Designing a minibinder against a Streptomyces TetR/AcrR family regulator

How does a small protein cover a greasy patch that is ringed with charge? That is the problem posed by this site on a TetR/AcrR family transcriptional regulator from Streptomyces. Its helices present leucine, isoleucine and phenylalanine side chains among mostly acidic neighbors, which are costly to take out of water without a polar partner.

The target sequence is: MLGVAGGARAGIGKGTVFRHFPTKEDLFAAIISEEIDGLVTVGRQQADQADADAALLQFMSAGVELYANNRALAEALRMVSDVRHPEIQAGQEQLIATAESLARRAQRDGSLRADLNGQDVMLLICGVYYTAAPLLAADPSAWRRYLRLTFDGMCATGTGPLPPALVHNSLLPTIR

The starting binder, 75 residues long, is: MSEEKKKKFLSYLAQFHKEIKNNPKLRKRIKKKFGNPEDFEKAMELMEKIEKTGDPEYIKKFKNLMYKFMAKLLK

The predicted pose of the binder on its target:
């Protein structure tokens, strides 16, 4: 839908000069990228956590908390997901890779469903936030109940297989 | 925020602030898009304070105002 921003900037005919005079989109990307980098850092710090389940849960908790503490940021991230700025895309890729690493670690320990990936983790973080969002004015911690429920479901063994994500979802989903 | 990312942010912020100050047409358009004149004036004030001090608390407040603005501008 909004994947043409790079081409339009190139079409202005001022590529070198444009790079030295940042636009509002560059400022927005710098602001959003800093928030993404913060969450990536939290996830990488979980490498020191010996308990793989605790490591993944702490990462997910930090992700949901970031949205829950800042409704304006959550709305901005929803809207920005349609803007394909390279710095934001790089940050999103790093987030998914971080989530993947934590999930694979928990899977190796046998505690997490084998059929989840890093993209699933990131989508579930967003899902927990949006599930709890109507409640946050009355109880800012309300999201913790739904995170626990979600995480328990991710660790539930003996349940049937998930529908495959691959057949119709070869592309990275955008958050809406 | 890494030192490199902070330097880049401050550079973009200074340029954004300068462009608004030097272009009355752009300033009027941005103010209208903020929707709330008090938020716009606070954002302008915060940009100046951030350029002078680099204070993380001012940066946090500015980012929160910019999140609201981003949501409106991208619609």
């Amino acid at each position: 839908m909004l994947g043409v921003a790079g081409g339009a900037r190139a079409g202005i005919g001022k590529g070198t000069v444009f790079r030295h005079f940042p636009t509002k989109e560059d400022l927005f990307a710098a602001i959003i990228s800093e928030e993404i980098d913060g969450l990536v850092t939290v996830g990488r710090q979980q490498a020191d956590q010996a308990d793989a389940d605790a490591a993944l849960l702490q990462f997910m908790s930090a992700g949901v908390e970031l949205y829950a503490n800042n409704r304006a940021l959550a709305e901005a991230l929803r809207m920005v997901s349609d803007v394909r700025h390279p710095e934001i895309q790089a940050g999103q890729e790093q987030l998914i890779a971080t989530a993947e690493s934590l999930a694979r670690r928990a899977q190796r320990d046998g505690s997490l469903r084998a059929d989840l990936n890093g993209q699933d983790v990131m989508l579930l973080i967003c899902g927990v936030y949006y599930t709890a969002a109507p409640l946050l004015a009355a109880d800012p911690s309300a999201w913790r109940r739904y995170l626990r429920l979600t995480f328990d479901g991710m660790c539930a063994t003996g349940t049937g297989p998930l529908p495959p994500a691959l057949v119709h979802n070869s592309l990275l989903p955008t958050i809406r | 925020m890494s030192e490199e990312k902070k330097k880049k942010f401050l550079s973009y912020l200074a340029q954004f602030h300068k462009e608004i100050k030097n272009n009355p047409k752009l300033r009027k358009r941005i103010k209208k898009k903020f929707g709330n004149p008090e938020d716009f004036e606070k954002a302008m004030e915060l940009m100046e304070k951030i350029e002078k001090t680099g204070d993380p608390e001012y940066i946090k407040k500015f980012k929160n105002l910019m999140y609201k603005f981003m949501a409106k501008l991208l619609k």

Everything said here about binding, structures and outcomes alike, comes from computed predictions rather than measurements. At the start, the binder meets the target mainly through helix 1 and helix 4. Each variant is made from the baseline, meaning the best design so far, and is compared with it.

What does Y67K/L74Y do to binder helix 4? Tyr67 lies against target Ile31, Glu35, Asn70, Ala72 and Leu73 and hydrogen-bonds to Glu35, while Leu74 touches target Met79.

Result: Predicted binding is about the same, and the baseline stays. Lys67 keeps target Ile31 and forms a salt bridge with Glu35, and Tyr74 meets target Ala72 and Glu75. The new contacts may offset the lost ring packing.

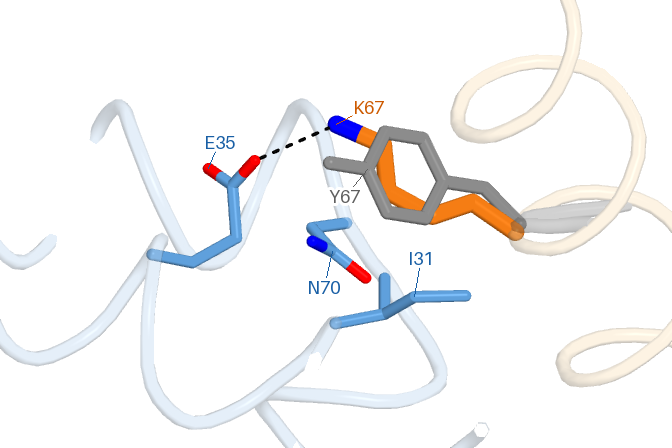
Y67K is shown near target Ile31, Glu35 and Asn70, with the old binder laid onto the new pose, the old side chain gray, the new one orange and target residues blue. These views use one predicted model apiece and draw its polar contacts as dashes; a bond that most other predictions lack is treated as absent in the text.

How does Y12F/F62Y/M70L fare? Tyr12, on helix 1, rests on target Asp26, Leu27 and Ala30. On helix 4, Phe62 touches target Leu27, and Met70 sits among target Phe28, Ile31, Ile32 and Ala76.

(Instructions for the task): Include the first line, the line containing "How does a small", and every line between them, copied exactly from the material above; output no other line.

(Reply to the exercise):
Designing a minibinder against a Streptomyces TetR/AcrR family regulator

How does a small protein cover a greasy patch that is ringed with charge? That is the problem posed by this site on a TetR/AcrR family transcriptional regulator from Streptomyces. Its helices present leucine, isoleucine and phenylalanine side chains among mostly acidic neighbors, which are costly to take out of water without a polar partner.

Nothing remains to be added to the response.